A research team led by McGill University Physics Prof. Alexander Maloney is among the winners of the New Frontiers in Astronomy and Cosmology International Grant and Essay Competition who will present their winning proposals and essays in a joint conference Oct. 12 and 13 at the Franklin Institute in Philadelphia.

The competition, led by Donald G. York, the Horace B. Horton Professor in Astronomy and Astrophysics at the University of Chicago, will award more than $4 million in research grants to 20 scientists and more than $200,000 to 21 student essayists worldwide.

The funds were provided through a grant from the John Templeton Foundation to encourage scientists and students across the globe to explore fundamental, big questions in astronomy and cosmology that engage groundbreaking ideas on the nature of the universe.

The amount of the award for the McGill team led by Maloney is $180,000 (U.S.), which will be used to fund postdoctoral researchers and graduate students. Along with his co-investigators at McGill - professors Robert Brandenberger (Physics), Johannes Walcher (Mathematics and Statistics and Physics) and Patrick Hayden (Computer Science) - Maloney will address basic conceptual problems at the interface of quantum physics and cosmology.

"Through these awards, the New Frontiers program aims to support bold, innovative research with the potential to expand boundaries and catalyze breakthrough discoveries, as well as inspire students to pursue scientific knowledge and become original, forward-looking big question thinkers of tomorrow," York said.

The program invited research proposals addressing four big questions that have potential to expand the boundaries and deepen the foundation of scientific inquiry:

+ What was the earliest state of the universe?
+ Is our universe unique or is it part of a much larger universe?
+ What is the origin of the complexity in the universe?
+ Are we alone in the universe? Or, are there other life and intelligence beyond the solar system?
Prof. Maloney's team at McGill aims to answer two sub-questions related to the earliest state of the universe:

+ What are the scientific ways to test various theories of the earliest state of the universe?
+ If space and time are not fundamental in the deepest scientific description of the universe, how did they emerge?
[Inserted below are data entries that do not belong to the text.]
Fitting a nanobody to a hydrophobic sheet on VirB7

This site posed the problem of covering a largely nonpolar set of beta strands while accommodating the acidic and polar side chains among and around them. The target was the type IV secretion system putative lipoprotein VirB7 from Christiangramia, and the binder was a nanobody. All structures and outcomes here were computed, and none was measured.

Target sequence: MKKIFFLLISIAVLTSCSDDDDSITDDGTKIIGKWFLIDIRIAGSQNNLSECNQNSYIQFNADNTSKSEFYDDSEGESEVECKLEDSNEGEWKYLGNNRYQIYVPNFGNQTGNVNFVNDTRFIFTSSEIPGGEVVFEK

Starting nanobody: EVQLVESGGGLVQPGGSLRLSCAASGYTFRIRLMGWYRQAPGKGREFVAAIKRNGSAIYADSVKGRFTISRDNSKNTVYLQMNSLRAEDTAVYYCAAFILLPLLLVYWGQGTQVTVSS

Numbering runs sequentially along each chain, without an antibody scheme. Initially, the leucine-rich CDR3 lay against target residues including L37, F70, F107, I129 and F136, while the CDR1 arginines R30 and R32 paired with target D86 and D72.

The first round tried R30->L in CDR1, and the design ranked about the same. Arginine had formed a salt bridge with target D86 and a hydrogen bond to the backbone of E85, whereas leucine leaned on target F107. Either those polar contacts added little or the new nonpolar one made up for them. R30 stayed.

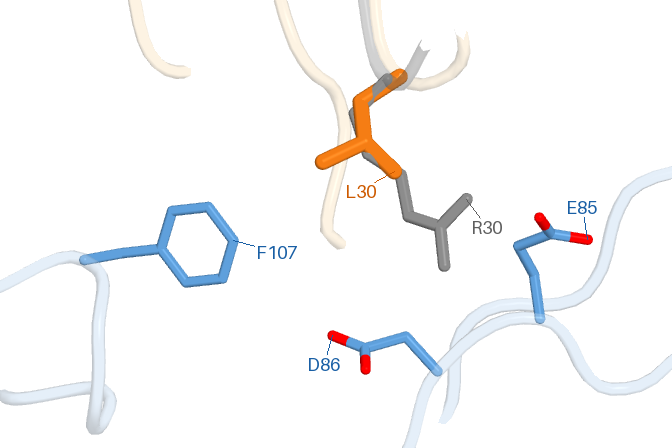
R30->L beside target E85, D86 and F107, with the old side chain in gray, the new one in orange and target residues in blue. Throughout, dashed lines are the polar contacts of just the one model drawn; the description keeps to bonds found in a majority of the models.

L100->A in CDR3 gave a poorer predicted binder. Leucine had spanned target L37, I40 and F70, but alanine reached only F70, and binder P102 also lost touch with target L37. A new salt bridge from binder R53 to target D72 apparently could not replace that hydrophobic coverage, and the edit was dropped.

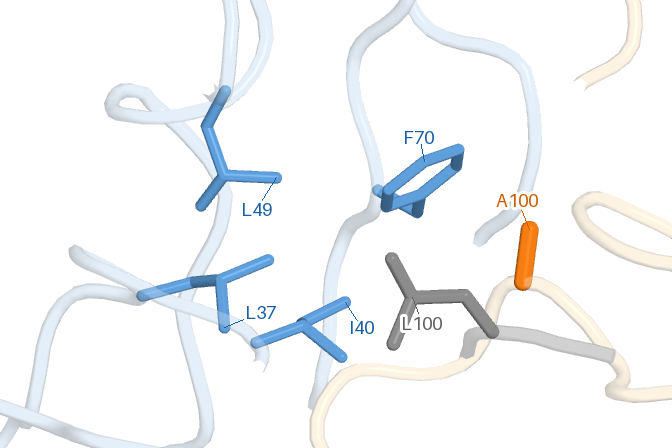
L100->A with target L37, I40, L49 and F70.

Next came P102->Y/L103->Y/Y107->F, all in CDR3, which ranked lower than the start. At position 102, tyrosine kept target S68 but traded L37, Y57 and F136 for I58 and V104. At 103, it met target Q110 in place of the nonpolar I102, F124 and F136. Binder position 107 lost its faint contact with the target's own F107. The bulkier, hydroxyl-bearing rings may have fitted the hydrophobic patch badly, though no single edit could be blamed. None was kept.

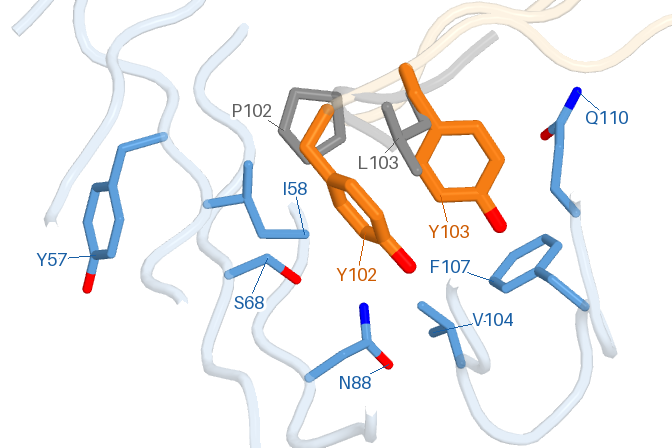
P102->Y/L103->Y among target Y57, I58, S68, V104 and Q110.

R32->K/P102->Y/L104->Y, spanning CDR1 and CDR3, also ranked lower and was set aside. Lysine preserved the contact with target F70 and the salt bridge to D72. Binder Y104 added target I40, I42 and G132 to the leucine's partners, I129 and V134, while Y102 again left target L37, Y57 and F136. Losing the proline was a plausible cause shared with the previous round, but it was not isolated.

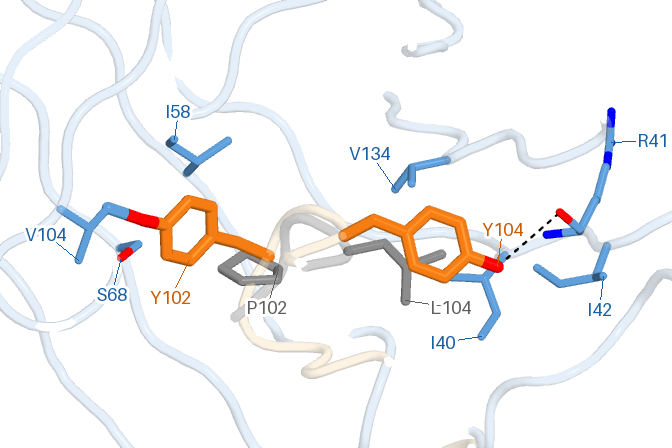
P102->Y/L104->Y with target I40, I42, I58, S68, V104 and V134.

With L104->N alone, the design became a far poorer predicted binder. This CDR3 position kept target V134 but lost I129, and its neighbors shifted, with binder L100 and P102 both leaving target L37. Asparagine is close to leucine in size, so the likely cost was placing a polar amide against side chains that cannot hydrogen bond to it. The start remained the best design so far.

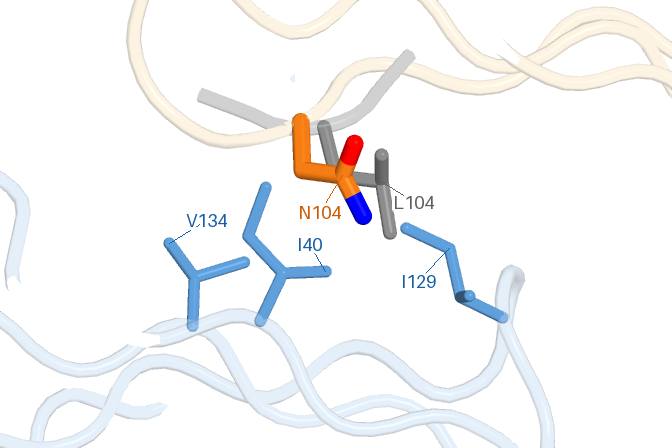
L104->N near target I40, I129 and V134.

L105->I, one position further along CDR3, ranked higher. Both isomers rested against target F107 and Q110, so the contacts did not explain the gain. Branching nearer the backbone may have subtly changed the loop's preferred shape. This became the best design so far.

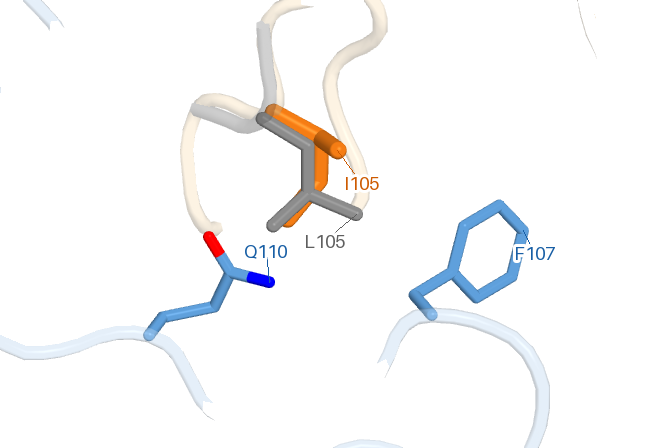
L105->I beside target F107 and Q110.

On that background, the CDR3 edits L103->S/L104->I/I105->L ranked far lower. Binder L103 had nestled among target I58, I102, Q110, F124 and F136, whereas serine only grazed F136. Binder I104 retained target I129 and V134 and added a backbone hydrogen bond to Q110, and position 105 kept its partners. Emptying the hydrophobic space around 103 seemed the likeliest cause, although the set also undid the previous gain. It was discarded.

"Current models of cosmology based on Einstein's theory of general relativity successfully describe many features of our universe at its largest scales. Yet they fail to describe the dynamics of the universe at very early times where a quantum theory of gravity becomes necessary," Maloney notes.

"Finding answers to these questions will advance scientists' understanding of the quantum structure of space-time in cosmological settings, of the emergence of structure from the Big-Bang singularity and of the measurable and observable implications of quantum cosmology."